Wednesday, June 27, 2018

The Temporary Tower (Part 2)

Hello readers!

I know that we're all excited and/or terrified with our new Temporary Tower location, but the Council has asked that I lay down a few ground rules.

1. Regarding Pine Cones

Yes, our food supplies are currently quite limited, but we need to be smart about what we're consuming.  When the need to feed arises, follow these simple guidelines:

Pine cone located on plate provided by Certified Pine Cone Culinarian Professional:  These pine cones are probably safe to eat, barring the standard 5-10% pine cone consumption error rate.

Pine cone is on floor:  Possibly unsafe.  Use your judgement.

Pine cone is imaginary:  Only consume if you’re lacking in imaginary vitamins.

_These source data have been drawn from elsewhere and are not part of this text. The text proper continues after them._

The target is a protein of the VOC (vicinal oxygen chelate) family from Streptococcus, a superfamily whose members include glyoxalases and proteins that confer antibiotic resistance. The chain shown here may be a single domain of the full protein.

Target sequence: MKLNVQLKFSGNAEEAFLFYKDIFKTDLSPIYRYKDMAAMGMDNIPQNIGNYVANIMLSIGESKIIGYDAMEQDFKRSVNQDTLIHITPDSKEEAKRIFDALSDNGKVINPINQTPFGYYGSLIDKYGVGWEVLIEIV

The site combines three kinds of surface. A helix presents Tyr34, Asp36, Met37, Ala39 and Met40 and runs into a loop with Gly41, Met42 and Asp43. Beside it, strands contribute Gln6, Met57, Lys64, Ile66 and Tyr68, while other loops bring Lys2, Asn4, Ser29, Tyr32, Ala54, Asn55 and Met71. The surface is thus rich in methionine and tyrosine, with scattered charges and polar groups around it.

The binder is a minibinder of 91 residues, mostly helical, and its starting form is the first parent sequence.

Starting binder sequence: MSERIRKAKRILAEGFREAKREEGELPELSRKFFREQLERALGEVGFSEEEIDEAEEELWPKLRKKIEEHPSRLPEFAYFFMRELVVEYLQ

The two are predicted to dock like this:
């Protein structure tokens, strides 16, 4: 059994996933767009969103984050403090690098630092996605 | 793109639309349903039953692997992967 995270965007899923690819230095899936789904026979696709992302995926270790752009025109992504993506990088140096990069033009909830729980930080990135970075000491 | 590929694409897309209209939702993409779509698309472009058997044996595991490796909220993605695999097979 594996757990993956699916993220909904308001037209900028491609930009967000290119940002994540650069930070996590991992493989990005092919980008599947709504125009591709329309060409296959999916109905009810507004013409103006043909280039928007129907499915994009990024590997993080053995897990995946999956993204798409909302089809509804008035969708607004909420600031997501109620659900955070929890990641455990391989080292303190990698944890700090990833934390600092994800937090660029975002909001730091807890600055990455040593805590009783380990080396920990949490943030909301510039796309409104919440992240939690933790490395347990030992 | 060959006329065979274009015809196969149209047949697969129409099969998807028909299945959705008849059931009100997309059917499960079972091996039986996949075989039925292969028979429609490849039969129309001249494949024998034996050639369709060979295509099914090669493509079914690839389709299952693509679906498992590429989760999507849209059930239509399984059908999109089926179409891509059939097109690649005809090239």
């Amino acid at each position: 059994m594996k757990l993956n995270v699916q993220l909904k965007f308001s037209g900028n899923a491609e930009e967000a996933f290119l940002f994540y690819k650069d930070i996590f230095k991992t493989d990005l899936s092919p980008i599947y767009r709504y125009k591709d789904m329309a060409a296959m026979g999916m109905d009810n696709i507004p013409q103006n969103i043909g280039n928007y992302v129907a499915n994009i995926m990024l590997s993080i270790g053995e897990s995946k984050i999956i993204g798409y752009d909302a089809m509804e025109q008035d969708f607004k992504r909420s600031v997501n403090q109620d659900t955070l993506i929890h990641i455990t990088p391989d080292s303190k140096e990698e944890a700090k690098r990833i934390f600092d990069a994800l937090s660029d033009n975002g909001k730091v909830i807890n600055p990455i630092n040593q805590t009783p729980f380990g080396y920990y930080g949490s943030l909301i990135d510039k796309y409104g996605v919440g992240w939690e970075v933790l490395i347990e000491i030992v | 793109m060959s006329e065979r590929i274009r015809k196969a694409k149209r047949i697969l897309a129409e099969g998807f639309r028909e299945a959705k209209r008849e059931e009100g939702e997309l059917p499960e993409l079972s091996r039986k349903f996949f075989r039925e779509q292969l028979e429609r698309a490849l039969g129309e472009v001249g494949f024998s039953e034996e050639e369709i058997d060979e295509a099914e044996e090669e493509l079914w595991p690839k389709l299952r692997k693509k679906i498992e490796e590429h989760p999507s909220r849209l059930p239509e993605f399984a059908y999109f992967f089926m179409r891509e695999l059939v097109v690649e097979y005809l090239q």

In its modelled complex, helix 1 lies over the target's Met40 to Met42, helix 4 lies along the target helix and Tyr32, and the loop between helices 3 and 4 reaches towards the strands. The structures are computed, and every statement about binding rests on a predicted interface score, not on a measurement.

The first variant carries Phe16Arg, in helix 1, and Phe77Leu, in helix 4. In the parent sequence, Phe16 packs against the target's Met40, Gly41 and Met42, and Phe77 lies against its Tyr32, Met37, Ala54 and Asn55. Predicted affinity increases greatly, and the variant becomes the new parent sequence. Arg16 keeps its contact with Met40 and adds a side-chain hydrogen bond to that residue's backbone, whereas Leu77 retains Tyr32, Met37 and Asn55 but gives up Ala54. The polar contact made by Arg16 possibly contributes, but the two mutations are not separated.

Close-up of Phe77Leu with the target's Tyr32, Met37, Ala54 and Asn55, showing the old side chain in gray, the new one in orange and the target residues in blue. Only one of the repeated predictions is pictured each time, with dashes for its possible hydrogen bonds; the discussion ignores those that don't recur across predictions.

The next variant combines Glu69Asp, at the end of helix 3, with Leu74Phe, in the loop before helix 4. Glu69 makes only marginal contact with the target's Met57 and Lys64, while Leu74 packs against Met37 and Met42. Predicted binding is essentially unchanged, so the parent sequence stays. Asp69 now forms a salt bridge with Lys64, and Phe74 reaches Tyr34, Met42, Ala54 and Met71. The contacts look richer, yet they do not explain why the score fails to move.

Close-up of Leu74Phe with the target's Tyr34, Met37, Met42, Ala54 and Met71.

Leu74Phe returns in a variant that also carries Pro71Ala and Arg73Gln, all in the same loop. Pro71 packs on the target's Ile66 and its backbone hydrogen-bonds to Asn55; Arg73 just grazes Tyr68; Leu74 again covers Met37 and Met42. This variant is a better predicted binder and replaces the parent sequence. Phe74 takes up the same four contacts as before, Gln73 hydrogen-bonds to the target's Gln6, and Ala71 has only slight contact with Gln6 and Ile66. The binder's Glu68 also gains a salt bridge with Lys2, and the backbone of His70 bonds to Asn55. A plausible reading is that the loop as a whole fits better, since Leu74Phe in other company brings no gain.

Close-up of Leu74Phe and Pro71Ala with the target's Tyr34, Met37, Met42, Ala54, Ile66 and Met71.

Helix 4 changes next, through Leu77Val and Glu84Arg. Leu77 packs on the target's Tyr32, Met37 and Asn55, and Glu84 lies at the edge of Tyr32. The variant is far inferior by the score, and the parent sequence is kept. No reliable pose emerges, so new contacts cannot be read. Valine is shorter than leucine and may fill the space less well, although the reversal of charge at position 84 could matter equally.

Pine cone is bear:  Do not eat.

Note:  If you start experiencing effects similar to those that accompany "Crimson Bovine Power Beverage "Not a Drug Reference" flavor, only do what the visions tell you to do if it sounds cool.

2. Regarding the Ghost of the Doomsday Scribe

Do not disturb the Ghost of the Doomsday Scribe.

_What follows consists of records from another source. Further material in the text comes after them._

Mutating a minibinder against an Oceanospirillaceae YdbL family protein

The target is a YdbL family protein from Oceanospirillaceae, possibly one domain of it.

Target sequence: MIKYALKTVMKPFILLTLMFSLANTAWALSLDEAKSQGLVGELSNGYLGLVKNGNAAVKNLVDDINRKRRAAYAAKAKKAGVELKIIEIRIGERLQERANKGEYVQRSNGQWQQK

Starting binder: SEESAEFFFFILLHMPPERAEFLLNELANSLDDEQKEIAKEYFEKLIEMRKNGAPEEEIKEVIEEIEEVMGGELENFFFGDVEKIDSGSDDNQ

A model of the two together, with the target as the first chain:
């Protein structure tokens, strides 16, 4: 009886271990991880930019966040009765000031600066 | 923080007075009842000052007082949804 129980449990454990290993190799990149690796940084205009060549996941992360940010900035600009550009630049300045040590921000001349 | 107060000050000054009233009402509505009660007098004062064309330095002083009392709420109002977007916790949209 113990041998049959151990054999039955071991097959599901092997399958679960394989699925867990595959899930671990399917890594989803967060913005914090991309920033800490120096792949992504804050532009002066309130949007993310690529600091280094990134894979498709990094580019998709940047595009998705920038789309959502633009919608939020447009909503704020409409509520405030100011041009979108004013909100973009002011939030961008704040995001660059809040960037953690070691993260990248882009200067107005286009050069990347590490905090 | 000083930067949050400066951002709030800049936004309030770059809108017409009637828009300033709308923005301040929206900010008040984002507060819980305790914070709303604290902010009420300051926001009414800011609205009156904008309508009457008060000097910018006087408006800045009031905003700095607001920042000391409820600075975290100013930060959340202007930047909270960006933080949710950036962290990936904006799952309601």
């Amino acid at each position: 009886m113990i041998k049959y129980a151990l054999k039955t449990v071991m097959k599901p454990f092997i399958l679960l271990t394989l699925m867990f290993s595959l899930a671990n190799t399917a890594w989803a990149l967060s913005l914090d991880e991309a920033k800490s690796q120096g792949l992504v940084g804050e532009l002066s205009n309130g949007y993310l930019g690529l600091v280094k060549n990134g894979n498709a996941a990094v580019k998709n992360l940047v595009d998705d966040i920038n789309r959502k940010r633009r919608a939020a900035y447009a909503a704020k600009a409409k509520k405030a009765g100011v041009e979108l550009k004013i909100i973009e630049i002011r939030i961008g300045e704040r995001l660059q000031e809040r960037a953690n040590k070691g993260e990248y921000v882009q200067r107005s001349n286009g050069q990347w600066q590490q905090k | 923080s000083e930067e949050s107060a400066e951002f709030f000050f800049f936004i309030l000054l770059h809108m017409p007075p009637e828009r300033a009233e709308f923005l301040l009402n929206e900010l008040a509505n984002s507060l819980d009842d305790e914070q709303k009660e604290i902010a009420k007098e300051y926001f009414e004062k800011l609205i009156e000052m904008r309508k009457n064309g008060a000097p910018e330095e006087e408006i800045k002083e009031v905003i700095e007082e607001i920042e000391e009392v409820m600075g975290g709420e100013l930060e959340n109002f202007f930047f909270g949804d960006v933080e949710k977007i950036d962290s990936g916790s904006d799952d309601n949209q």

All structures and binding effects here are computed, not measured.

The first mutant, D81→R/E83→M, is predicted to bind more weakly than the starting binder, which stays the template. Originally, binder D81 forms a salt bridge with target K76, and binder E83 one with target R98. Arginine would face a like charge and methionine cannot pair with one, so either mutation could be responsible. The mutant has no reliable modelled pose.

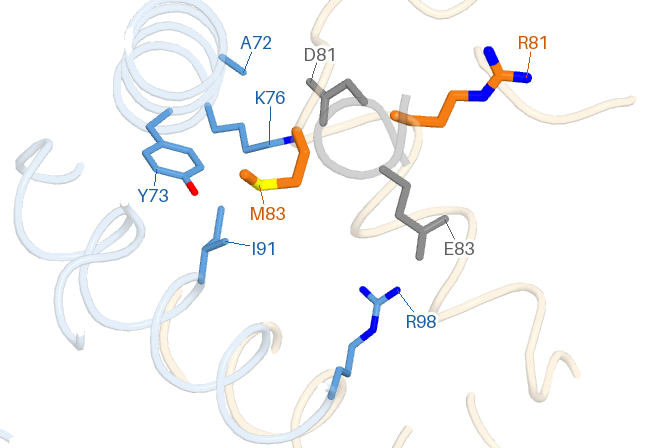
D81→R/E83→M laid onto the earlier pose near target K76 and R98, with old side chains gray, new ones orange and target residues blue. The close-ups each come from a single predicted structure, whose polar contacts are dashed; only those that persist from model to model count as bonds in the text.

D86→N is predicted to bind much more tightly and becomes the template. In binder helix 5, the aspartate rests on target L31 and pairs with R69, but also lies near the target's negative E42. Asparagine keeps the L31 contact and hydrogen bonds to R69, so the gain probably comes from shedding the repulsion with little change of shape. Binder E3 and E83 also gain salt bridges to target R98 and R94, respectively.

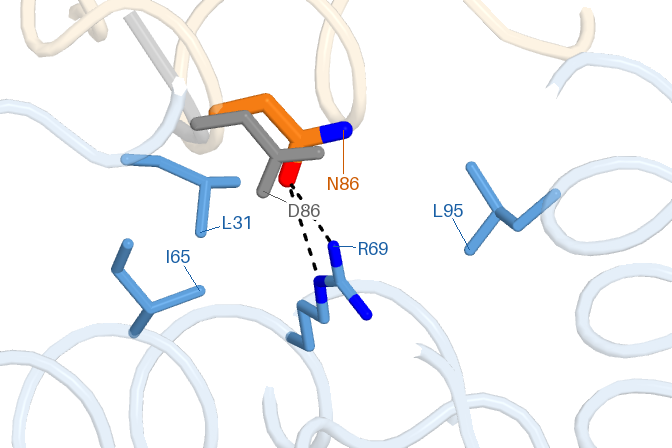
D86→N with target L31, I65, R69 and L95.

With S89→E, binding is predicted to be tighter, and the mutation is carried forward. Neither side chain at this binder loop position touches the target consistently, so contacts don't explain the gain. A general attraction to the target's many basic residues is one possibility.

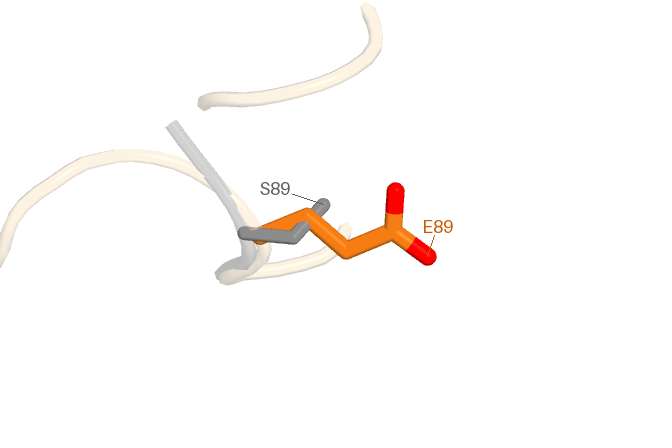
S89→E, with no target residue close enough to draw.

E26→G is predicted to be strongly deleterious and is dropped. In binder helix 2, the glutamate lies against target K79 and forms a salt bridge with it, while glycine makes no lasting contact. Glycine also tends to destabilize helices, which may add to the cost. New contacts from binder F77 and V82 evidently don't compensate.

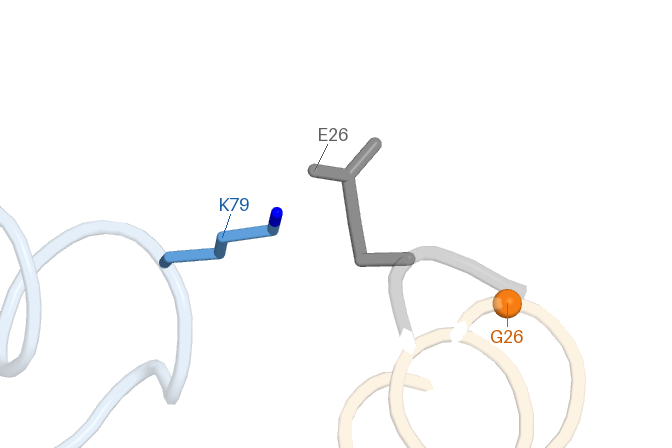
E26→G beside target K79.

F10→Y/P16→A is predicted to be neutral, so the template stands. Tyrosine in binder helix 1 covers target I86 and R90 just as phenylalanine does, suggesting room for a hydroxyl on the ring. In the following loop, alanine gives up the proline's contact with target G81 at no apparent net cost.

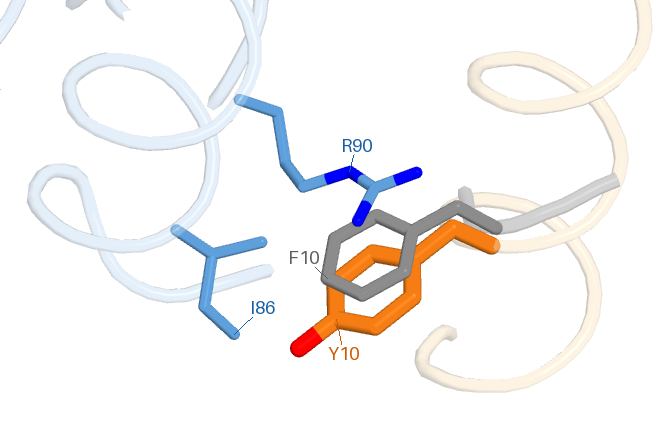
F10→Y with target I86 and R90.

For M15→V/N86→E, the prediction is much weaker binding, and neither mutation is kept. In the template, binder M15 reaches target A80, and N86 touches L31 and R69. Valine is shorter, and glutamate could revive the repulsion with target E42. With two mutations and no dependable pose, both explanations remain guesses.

Losing access to the Tower's prophecies seems to have driven him a bit crazier than he was.  The council's last reports say that he possessed a squirrel and has begun to inscribe some fairly alarming things* on trees using an acorn.  It's probably best to avoid him more than usual until he calms down.
*Doomzday Scribe Wuz Here**
**We are aware that he has also taken to wearing a tiny hat backwards
***Student concerns that he's making us look bad to the local wildlife are being evaluated.

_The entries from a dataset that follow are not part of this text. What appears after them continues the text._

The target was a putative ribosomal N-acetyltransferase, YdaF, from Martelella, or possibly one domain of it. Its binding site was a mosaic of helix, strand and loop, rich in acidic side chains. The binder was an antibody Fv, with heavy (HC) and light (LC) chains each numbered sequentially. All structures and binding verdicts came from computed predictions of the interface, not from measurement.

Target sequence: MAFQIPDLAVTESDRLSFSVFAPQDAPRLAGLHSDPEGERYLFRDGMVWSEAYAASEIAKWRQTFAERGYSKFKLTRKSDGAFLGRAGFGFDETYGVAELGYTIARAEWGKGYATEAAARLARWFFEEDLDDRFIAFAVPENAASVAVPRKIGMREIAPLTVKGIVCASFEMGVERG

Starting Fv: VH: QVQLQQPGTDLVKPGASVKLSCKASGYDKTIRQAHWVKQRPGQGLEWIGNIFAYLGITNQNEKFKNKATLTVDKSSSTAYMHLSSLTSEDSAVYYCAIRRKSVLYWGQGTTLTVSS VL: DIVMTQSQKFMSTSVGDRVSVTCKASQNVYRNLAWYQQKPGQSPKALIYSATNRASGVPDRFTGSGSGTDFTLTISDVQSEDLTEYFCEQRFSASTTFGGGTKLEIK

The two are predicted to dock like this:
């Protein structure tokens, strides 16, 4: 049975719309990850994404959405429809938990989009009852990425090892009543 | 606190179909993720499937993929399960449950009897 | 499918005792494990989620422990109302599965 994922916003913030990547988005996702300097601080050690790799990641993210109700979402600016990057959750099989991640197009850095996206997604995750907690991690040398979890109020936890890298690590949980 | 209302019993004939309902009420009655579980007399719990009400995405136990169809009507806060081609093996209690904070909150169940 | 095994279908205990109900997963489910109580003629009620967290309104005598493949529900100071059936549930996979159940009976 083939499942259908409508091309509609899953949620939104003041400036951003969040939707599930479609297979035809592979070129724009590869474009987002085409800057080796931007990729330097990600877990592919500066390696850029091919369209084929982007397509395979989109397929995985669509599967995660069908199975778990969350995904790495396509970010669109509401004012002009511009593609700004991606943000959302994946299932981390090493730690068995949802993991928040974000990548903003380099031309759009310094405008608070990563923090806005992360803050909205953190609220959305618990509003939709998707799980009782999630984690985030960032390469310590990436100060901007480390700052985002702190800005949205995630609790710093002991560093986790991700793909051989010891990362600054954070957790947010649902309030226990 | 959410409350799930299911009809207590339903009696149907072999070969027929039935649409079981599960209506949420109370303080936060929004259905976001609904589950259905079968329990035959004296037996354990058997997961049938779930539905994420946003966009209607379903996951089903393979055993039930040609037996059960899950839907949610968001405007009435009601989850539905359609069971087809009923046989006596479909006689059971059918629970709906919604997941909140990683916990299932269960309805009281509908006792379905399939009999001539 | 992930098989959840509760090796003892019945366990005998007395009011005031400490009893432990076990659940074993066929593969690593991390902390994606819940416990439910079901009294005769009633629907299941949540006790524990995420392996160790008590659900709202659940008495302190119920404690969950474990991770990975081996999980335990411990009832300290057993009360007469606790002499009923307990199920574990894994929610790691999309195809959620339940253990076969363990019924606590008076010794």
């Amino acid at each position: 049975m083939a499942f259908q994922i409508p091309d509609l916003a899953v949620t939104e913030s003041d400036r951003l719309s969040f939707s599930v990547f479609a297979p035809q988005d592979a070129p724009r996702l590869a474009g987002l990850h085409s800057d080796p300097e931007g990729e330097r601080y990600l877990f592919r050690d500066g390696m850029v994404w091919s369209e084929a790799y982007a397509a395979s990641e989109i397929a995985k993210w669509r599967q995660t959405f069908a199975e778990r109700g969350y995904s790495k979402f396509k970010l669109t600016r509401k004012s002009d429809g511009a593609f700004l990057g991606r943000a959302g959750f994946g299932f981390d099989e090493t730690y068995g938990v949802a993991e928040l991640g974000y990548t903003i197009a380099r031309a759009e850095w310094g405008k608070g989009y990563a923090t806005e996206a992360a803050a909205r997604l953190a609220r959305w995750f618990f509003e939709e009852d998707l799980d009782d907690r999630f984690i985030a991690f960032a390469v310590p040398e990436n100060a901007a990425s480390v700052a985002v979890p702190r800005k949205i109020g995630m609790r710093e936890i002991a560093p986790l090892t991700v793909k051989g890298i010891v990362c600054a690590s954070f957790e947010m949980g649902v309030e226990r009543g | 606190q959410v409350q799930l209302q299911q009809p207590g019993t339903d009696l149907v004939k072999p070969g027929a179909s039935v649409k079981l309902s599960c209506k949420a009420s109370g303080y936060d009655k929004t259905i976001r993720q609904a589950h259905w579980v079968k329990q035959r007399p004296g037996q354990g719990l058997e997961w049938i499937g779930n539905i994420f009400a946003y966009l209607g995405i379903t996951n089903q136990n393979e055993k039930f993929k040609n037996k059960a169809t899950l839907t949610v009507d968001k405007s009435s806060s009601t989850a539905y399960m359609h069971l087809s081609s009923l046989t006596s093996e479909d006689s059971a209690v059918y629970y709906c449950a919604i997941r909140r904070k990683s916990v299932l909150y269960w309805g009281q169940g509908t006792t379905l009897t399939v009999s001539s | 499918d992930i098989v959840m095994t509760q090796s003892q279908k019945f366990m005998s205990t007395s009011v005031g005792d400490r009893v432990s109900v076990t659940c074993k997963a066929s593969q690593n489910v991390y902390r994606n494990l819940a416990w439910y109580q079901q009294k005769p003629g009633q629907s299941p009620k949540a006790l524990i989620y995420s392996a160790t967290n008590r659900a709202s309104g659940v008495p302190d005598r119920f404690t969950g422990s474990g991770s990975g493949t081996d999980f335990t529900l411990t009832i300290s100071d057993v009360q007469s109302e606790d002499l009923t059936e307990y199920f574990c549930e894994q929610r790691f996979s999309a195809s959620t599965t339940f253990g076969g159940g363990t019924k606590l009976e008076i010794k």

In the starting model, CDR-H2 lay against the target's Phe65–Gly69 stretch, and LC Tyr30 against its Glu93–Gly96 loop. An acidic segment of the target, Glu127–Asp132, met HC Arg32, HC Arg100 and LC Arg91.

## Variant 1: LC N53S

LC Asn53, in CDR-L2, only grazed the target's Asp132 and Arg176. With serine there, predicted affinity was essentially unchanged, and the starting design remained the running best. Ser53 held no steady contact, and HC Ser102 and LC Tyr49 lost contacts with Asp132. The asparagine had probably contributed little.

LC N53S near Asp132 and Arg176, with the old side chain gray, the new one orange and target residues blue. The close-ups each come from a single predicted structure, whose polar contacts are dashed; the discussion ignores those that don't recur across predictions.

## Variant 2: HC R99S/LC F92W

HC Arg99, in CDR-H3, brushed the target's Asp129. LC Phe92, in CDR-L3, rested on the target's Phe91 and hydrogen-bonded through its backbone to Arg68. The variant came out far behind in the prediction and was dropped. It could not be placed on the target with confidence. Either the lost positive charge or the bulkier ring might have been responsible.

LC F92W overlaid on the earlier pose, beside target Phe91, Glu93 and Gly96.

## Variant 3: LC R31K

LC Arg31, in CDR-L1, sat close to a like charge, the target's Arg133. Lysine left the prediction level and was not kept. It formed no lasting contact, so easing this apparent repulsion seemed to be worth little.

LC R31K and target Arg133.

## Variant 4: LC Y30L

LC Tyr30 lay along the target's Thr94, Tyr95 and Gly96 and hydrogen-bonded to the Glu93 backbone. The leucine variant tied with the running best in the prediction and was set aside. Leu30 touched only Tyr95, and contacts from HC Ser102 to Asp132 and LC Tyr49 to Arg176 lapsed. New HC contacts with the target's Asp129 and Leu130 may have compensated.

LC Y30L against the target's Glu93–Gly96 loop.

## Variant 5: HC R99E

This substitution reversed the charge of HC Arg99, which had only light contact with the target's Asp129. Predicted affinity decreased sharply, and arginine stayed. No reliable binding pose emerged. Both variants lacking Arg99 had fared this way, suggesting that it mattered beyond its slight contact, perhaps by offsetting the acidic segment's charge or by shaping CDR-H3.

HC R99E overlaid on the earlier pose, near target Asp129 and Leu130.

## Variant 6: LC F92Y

3. Regarding Crimson Bovine

I know that many of you are concerned about the supplies of Crimson Bovine running low, but there's good news!  The Council has managed to acquire a special stock of Crimson Bovine "Disaster Profiteering" flavor at convenient regular price.*
*The bad news is that this does set us back a bit on our ability to acquire more tents.

That's all for now, so let's move on to some more questions!

"Sir, what has become of Elder Fred?!  WHERE ARE YOU KEEPING HIM?!  Thank you."
-Flavor Demon

Okay, let's put this issue to rest once and for all:  Elder Fred's whereabouts are currently unknown.  We suspect that he didn't make it out of the Tower before...the incident.  But fear not!  Elder Fred is a hardy sort, if anyone can survive the horrors that befell the Tower, it's him.

"I understand that there's only one tent, but would it be too much to ask for the Council to share it with the students?"
-Non-Euclidian Eggplant

This question has come up a few times, so the Council has prepared a short statement for the students.

"No"

"Alas, I have wandered far from my home
The comforting walls of mine tower
Soon my friends shall be naught but bone
Or reduced to ash by secret powers
What fate awaits us within these trees?
Only death, darkness, and bees."
-Blood Rainbow

That's...not a question, Blood Rainbow.  There's no need to be so dramatic, this situation is only temporary.  Probably.

"Sir, what is the council actually doing to try and retrieve the Tower?  Or do anything about the less than ideal living situation?  On the rare occasion they're seen outside their tent, all they seem to do is roast marshmallows and tell scary stories.

Follow-up question, why do they have marshmallows if we're stuck eating pine cones?"
-Lunch Meat Lemming

Well, looks like that's all the time we have for today!  See you soon!